**Task instructions**
Search the records for "draw". Report every line where it occurs.

**Data for this exercise**
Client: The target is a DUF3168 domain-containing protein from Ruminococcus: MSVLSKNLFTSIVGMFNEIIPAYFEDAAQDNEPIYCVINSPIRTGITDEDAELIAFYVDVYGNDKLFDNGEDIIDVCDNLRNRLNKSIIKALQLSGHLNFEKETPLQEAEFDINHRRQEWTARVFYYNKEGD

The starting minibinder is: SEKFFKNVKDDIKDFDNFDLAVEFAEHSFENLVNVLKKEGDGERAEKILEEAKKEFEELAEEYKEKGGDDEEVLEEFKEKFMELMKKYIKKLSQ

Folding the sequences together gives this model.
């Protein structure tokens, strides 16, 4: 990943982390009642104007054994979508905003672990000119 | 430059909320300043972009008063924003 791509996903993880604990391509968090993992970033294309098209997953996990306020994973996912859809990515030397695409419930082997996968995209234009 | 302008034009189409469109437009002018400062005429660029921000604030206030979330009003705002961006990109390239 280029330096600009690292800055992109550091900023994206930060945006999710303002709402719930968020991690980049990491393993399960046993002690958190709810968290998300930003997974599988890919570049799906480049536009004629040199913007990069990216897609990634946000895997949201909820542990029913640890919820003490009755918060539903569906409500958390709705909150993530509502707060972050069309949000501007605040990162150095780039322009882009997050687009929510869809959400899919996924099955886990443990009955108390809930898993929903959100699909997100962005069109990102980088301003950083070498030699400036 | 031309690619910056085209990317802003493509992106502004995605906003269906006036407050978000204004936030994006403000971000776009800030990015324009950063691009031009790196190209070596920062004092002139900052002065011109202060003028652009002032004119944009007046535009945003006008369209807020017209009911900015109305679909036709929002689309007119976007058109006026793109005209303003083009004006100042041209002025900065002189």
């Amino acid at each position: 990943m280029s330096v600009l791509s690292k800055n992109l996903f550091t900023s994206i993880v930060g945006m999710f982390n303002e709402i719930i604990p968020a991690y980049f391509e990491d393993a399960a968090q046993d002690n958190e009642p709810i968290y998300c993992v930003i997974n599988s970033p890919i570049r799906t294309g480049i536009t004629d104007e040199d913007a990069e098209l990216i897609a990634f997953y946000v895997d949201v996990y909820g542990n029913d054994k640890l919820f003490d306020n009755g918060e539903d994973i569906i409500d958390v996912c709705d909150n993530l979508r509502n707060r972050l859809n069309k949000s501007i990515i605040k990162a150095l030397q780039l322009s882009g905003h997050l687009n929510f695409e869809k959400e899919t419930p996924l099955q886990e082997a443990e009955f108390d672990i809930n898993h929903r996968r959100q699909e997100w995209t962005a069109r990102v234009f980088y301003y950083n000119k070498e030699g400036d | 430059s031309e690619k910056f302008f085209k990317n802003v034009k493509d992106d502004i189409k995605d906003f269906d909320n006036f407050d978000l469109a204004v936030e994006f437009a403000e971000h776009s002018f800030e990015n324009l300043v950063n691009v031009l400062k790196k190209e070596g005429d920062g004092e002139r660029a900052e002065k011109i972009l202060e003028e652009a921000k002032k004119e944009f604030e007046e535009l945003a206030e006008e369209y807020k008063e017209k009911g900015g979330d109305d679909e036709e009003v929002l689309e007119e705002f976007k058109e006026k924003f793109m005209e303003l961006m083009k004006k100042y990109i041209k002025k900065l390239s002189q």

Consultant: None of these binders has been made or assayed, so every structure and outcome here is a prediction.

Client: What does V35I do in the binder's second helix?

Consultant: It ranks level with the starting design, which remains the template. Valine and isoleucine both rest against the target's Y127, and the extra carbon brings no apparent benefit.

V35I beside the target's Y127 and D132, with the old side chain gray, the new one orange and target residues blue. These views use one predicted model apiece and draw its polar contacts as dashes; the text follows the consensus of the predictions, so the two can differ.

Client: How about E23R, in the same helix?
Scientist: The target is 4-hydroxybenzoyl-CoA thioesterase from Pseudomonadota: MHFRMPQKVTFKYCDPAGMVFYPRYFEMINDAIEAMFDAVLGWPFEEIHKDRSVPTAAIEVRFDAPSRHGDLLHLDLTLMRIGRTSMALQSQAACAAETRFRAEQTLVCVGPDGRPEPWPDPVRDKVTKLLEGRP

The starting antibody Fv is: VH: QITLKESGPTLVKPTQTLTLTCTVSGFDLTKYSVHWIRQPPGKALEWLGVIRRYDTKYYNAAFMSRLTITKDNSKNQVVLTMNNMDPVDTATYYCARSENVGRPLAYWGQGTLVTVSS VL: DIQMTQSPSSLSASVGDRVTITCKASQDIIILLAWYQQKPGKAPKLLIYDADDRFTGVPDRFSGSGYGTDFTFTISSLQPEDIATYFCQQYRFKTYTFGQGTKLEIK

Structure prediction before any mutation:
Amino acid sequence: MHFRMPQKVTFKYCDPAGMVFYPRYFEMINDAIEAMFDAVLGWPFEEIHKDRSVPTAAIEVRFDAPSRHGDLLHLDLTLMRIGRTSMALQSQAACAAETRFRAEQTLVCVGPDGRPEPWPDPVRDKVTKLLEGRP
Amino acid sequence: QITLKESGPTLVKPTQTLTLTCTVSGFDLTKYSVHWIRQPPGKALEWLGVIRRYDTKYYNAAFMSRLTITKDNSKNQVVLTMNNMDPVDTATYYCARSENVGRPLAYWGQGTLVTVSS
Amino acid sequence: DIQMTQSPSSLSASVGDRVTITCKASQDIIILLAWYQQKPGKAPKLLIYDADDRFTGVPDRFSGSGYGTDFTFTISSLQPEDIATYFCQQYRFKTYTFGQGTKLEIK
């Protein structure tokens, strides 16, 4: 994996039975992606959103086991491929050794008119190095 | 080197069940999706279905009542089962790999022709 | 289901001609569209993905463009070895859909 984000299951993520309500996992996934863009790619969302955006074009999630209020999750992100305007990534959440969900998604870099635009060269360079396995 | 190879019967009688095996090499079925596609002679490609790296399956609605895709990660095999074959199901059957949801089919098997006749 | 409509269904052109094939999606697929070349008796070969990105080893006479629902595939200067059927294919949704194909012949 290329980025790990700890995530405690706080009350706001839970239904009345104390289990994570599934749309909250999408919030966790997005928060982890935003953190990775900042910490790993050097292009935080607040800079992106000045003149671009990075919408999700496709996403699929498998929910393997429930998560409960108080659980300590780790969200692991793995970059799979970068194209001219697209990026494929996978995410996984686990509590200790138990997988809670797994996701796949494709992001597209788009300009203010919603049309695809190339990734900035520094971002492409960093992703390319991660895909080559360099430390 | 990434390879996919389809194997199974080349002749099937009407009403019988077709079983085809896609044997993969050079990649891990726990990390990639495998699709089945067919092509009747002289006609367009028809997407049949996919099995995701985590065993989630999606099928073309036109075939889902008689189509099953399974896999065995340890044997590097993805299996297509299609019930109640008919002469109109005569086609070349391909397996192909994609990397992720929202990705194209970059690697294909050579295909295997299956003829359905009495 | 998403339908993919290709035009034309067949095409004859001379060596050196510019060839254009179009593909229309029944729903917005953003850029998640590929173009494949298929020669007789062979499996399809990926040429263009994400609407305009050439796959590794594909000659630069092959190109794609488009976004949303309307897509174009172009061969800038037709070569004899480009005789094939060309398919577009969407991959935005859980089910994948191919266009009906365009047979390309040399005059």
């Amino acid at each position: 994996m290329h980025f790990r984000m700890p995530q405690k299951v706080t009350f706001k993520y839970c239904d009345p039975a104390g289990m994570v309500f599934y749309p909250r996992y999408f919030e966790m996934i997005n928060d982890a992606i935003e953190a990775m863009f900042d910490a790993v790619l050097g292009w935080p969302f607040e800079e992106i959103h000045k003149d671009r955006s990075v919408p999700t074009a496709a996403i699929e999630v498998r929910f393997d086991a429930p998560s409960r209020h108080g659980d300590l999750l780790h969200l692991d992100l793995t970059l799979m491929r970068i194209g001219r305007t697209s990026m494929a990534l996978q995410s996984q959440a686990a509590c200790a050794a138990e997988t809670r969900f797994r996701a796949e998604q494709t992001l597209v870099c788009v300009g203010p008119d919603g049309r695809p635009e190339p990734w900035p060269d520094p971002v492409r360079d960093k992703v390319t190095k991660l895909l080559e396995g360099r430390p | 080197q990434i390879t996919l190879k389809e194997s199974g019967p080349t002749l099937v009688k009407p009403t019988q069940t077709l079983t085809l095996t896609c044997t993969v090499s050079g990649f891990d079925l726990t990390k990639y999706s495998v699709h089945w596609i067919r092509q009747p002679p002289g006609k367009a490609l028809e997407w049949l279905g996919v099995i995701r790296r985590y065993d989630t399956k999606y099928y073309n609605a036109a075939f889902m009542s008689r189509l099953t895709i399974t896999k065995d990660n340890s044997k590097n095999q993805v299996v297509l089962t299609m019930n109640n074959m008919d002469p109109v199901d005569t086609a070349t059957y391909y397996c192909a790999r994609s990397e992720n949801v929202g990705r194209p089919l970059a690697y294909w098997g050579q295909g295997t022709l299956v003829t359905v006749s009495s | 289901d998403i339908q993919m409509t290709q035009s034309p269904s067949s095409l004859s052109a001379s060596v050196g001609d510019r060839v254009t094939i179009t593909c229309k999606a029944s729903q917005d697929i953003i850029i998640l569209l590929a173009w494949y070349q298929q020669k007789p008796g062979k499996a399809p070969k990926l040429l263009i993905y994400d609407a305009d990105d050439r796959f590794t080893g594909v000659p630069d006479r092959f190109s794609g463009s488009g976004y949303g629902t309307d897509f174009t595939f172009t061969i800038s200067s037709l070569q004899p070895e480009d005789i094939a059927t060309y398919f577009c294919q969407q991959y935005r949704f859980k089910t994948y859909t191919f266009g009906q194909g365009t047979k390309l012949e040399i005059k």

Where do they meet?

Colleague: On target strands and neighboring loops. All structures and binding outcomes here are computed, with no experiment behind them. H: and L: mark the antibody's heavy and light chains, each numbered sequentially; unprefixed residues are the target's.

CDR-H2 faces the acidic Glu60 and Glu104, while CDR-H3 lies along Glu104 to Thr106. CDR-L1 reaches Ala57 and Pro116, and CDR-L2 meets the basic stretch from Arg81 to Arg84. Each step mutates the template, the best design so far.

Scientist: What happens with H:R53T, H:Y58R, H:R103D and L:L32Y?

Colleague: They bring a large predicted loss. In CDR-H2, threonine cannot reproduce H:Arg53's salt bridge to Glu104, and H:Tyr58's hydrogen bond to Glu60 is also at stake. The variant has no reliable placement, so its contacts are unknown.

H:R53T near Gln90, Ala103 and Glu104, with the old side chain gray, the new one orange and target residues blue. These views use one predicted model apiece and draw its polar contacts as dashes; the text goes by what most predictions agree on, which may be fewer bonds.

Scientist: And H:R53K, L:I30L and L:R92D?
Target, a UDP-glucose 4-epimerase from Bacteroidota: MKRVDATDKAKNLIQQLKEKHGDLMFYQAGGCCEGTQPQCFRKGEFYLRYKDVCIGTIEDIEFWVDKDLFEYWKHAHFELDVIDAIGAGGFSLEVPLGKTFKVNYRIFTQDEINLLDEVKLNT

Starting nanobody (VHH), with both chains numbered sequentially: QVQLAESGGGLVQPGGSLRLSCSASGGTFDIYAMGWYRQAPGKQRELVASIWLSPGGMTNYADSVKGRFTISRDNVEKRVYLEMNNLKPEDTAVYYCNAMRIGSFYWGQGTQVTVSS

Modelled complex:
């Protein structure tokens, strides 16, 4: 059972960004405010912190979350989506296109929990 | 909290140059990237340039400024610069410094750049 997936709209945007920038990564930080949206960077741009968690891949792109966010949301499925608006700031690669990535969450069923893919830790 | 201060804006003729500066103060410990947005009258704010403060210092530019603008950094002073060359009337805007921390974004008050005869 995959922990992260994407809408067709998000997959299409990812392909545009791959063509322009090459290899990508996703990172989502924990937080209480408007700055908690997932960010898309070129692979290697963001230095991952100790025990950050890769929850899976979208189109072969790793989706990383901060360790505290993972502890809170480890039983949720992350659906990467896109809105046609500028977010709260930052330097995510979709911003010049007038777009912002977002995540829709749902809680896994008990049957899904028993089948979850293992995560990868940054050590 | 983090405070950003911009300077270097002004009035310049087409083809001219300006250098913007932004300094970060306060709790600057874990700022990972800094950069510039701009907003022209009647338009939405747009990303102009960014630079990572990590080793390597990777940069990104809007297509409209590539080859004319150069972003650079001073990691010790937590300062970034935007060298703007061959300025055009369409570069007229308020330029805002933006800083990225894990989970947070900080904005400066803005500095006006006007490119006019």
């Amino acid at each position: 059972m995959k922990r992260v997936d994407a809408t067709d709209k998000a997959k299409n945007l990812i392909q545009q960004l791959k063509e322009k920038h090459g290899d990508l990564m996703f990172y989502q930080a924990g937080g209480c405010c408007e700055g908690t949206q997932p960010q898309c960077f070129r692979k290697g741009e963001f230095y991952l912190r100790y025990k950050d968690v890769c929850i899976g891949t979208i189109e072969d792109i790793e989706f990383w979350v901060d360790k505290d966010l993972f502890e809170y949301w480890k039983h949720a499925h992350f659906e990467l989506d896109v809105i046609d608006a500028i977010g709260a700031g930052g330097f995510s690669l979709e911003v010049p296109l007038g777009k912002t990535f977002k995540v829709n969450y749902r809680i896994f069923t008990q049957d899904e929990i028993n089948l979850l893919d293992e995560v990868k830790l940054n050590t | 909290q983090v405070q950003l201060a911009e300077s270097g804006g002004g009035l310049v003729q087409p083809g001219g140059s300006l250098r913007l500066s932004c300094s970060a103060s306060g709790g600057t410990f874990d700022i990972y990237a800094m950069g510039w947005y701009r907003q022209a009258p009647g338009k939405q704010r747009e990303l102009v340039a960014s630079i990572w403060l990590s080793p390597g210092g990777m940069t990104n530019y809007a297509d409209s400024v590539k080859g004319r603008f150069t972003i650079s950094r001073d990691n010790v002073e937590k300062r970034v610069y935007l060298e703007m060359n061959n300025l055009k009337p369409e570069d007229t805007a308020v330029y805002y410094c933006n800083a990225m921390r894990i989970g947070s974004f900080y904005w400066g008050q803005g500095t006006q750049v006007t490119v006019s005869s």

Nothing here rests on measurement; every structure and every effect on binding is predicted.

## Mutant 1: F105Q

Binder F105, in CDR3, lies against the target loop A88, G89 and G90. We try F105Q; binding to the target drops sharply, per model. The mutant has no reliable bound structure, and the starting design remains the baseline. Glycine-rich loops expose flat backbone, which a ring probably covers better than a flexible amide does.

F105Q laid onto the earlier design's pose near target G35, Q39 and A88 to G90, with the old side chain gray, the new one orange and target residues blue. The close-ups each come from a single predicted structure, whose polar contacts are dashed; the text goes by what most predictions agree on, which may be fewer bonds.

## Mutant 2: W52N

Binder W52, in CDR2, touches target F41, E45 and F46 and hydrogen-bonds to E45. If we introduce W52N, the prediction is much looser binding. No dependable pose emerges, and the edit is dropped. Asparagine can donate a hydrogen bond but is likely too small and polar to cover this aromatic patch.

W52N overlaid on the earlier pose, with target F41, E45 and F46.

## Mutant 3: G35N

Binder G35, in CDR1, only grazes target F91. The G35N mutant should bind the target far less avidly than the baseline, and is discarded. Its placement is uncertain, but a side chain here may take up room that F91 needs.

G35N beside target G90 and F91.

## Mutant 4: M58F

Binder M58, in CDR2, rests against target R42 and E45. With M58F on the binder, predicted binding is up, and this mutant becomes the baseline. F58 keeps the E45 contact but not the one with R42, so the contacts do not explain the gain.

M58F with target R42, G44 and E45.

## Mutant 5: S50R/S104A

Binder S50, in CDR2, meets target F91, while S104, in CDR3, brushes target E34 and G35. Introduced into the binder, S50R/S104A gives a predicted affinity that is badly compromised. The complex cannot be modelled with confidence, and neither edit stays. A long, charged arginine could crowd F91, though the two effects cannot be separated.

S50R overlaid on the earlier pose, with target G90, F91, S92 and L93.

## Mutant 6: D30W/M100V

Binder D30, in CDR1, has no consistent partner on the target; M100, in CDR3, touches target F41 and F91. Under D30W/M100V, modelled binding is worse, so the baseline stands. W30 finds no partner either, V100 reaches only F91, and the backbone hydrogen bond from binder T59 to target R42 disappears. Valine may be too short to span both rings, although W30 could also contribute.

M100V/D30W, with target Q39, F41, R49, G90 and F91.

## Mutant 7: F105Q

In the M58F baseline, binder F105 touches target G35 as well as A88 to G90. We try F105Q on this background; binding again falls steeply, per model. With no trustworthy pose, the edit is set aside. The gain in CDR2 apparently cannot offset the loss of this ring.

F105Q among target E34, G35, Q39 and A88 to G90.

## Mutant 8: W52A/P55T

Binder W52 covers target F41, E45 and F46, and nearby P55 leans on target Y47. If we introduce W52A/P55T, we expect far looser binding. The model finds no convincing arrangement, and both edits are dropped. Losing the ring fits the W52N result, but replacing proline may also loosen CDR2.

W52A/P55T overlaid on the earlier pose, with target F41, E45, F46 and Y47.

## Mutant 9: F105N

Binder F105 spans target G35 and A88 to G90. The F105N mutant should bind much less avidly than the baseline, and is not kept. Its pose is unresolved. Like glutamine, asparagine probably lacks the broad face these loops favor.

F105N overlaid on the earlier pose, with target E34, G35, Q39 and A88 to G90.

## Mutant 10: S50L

**Written answer**
V35I beside the target's Y127 and D132, with the old side chain gray, the new one orange and target residues blue. These views use one predicted model apiece and draw its polar contacts as dashes; the text follows the consensus of the predictions, so the two can differ.
H:R53T near Gln90, Ala103 and Glu104, with the old side chain gray, the new one orange and target residues blue. These views use one predicted model apiece and draw its polar contacts as dashes; the text goes by what most predictions agree on, which may be fewer bonds.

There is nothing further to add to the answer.